1. Remaining money = Original amount of money - Money spent on mobile phone
2. Money spent on headphone = (3/5) * Remaining money
3. Money left = (1/10) * Original amount of money
Since we know the values of money spent on the phone and money left, we can substitute them into the equations:
1. Remaining money = Original amount of money - $315
2. Money spent on headphone = (3/5) * Remaining money
3. (1/10) * Original amount of money = Money left
From equation 3, we can rewrite Money left in terms of the original amount of money:
Money left = (1/10) * Original amount of money
Money left = (1/10) * (Original amount of money - $315)
Now that we have an expression for Money left, we can substitute this value into equation 2:
Money spent on headphone = (3/5) * Remaining money
Money spent on headphone = (3/5) * [(1/10) * (Original amount of money - $315)]

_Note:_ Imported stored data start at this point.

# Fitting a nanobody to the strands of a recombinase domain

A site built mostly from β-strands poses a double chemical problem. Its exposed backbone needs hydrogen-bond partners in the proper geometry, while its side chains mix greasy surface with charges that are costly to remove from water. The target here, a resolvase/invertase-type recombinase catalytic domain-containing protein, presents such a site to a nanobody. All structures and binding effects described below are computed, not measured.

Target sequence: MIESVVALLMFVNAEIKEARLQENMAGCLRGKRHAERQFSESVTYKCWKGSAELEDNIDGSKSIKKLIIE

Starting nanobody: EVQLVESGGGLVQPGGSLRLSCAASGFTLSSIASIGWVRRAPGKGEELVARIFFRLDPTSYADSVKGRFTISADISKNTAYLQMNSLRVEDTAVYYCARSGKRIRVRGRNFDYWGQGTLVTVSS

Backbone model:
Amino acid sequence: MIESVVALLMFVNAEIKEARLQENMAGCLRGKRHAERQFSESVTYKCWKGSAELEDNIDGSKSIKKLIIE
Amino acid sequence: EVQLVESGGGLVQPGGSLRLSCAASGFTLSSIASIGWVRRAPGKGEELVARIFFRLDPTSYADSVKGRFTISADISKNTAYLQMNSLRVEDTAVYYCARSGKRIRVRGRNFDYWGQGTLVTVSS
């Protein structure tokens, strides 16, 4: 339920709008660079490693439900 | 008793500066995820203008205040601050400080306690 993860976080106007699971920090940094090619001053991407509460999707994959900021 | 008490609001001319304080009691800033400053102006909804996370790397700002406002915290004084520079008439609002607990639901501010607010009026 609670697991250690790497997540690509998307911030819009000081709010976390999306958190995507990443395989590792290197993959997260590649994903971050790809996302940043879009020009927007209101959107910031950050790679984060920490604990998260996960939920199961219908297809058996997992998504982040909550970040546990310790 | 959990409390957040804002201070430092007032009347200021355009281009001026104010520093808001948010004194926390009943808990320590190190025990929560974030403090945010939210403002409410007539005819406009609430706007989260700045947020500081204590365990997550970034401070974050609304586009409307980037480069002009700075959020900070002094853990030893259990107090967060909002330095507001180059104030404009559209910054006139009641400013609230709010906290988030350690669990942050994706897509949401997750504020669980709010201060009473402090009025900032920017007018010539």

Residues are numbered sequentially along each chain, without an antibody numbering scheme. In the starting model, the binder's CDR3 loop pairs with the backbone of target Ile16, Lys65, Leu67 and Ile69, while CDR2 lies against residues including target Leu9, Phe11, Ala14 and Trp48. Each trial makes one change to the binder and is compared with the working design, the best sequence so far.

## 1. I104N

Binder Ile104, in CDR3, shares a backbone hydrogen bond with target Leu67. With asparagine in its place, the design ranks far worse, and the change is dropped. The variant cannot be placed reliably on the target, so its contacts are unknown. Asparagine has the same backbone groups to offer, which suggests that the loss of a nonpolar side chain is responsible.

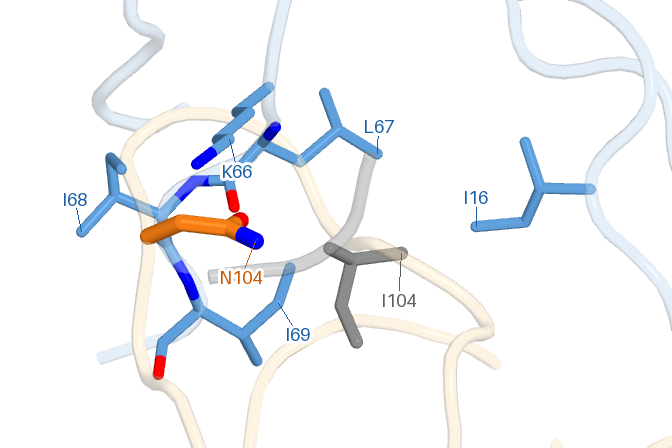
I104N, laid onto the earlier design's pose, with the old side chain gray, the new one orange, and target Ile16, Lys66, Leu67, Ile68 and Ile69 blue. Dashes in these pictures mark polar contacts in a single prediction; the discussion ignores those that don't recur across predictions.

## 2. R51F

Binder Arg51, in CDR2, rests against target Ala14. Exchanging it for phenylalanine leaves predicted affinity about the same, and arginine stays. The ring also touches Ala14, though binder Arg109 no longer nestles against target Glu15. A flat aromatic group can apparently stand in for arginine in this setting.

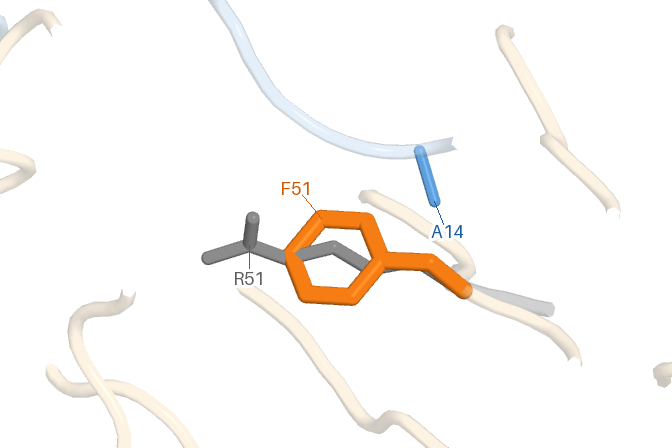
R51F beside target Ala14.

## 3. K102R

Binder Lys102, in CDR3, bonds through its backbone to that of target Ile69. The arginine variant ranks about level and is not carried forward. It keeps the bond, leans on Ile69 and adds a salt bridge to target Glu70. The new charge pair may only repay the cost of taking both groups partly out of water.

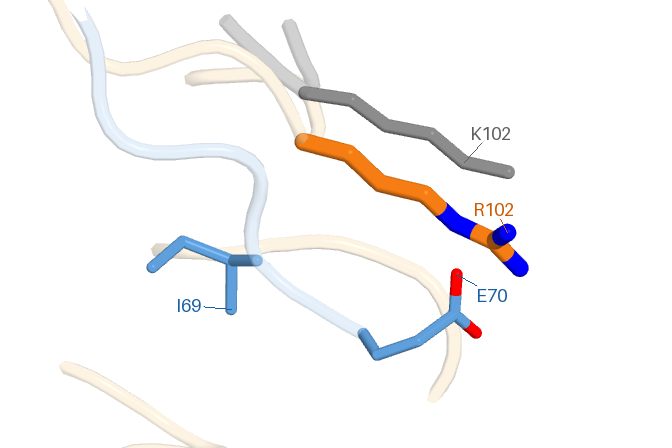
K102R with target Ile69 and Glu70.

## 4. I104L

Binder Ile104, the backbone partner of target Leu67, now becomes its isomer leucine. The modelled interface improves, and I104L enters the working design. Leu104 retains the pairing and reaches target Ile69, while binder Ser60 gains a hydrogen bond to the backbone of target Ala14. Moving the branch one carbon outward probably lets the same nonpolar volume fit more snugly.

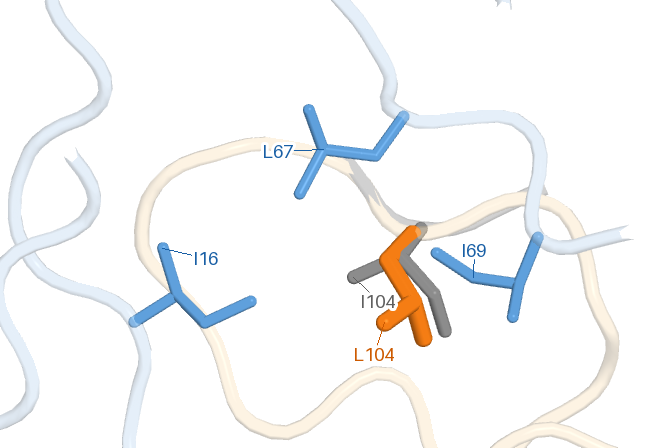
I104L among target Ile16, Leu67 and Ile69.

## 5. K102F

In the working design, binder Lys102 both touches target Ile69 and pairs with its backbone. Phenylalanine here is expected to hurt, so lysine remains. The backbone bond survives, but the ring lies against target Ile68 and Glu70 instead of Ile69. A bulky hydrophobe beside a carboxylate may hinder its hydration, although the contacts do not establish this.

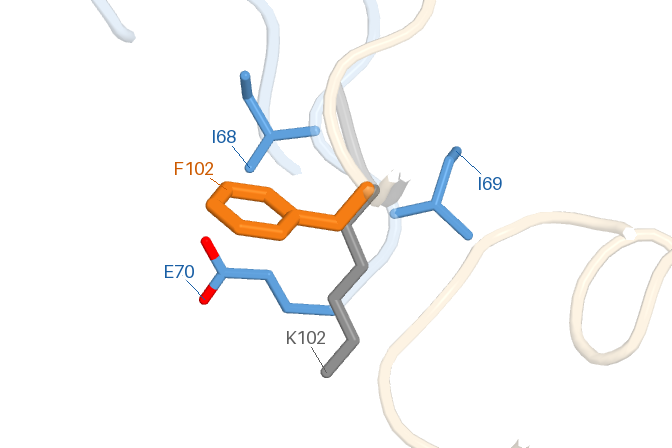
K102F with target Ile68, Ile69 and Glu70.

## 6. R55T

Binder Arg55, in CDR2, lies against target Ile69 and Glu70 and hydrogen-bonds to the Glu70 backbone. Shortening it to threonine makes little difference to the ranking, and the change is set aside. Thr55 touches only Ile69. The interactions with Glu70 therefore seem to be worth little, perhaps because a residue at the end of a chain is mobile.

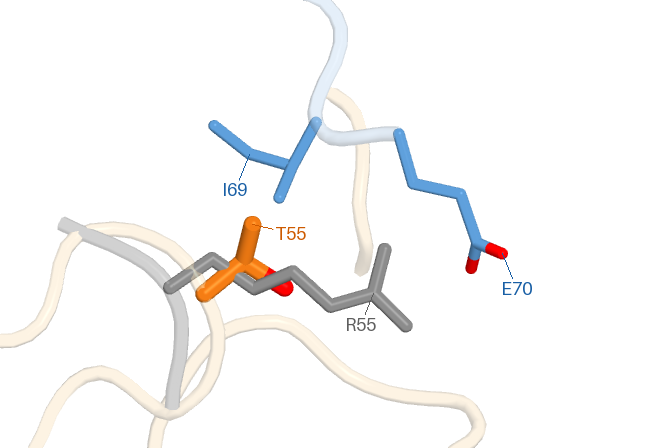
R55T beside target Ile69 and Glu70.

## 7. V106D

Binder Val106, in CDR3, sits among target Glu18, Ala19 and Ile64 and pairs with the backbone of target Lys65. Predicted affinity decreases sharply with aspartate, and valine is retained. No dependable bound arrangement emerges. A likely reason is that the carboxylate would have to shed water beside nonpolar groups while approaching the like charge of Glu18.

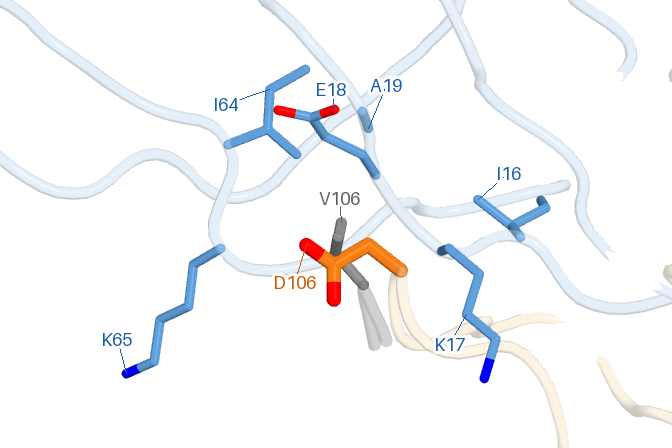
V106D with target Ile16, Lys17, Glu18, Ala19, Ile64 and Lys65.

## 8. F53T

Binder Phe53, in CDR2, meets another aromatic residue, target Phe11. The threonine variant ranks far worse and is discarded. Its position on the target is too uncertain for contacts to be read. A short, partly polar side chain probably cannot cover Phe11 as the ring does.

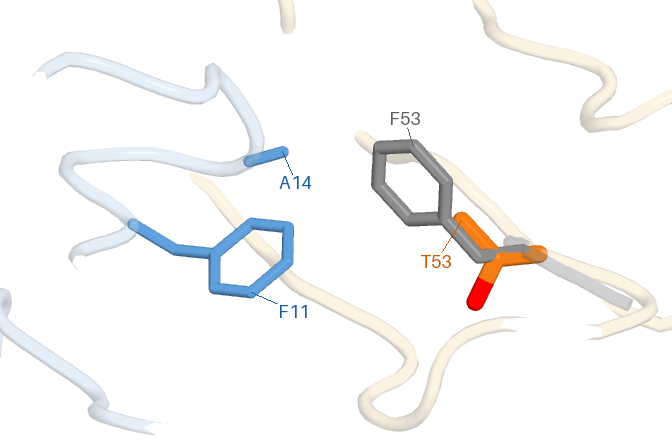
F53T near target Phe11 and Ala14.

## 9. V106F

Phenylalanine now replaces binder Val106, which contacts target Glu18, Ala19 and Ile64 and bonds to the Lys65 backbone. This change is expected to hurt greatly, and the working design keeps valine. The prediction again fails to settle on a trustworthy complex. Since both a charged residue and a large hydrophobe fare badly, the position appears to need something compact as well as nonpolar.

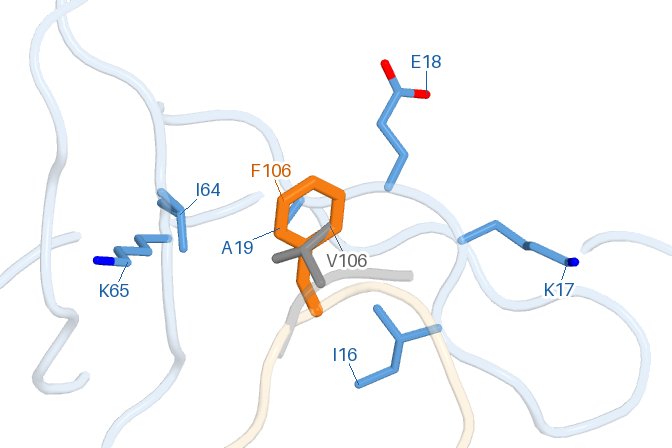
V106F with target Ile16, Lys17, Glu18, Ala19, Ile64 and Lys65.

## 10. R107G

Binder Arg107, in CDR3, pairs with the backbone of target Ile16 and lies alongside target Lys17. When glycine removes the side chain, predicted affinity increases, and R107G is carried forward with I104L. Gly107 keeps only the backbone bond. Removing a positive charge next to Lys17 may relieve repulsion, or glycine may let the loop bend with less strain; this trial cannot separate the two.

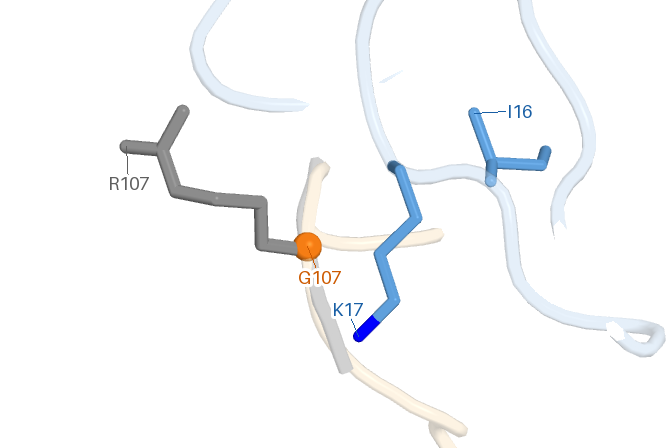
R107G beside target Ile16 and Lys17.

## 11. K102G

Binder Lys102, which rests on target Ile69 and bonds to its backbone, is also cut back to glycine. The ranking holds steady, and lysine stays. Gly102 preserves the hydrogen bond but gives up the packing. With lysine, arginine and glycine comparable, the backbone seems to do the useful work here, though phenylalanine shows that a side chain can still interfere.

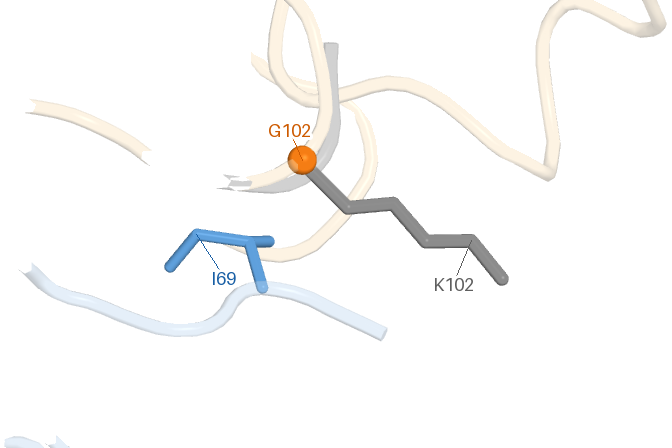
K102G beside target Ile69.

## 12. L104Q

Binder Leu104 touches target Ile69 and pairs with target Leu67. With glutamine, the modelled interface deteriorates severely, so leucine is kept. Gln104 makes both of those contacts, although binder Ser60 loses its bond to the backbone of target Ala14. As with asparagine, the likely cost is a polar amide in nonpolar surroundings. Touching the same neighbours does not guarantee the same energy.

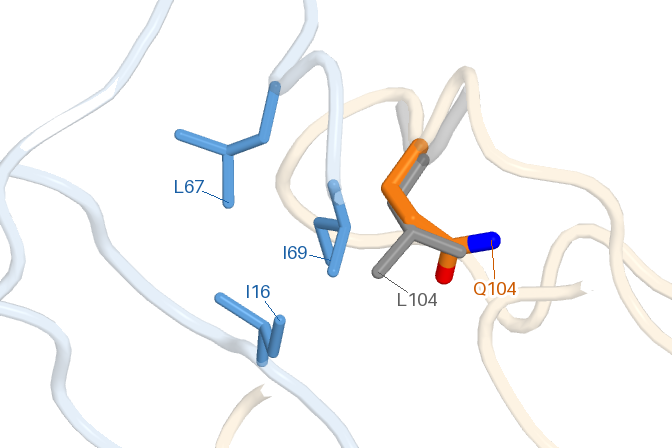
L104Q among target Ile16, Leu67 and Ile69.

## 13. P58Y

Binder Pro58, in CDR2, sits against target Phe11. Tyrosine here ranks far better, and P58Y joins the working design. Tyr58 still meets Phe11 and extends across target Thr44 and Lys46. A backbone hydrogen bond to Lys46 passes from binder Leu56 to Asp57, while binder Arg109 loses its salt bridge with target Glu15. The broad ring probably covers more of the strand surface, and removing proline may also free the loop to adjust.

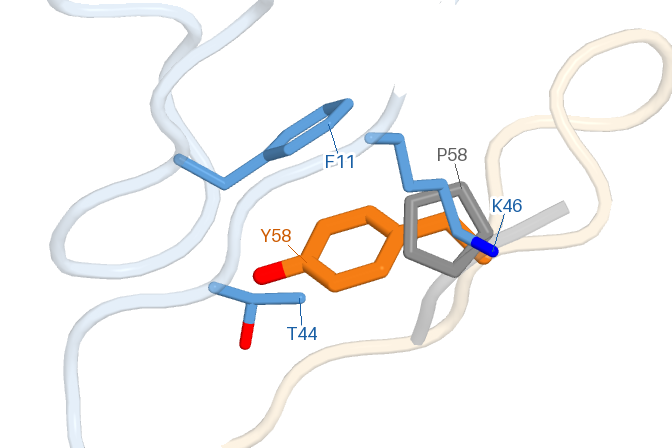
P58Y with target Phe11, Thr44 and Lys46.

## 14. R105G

We can simplify this further:
Money spent on headphone = (3/50) * (Original amount of money - $315)
Now we have an expression for the money spent on the headphone.
To find the original amount of money, we need to solve the equation:
Remaining money = Money left + Money spent on headphone
Substituting the values:
Original amount of money - $315 = (1/10) * (Original amount of money - $315) + (3/50) * (Original amount of money - $315)
Now we can solve this equation to find the original amount of money.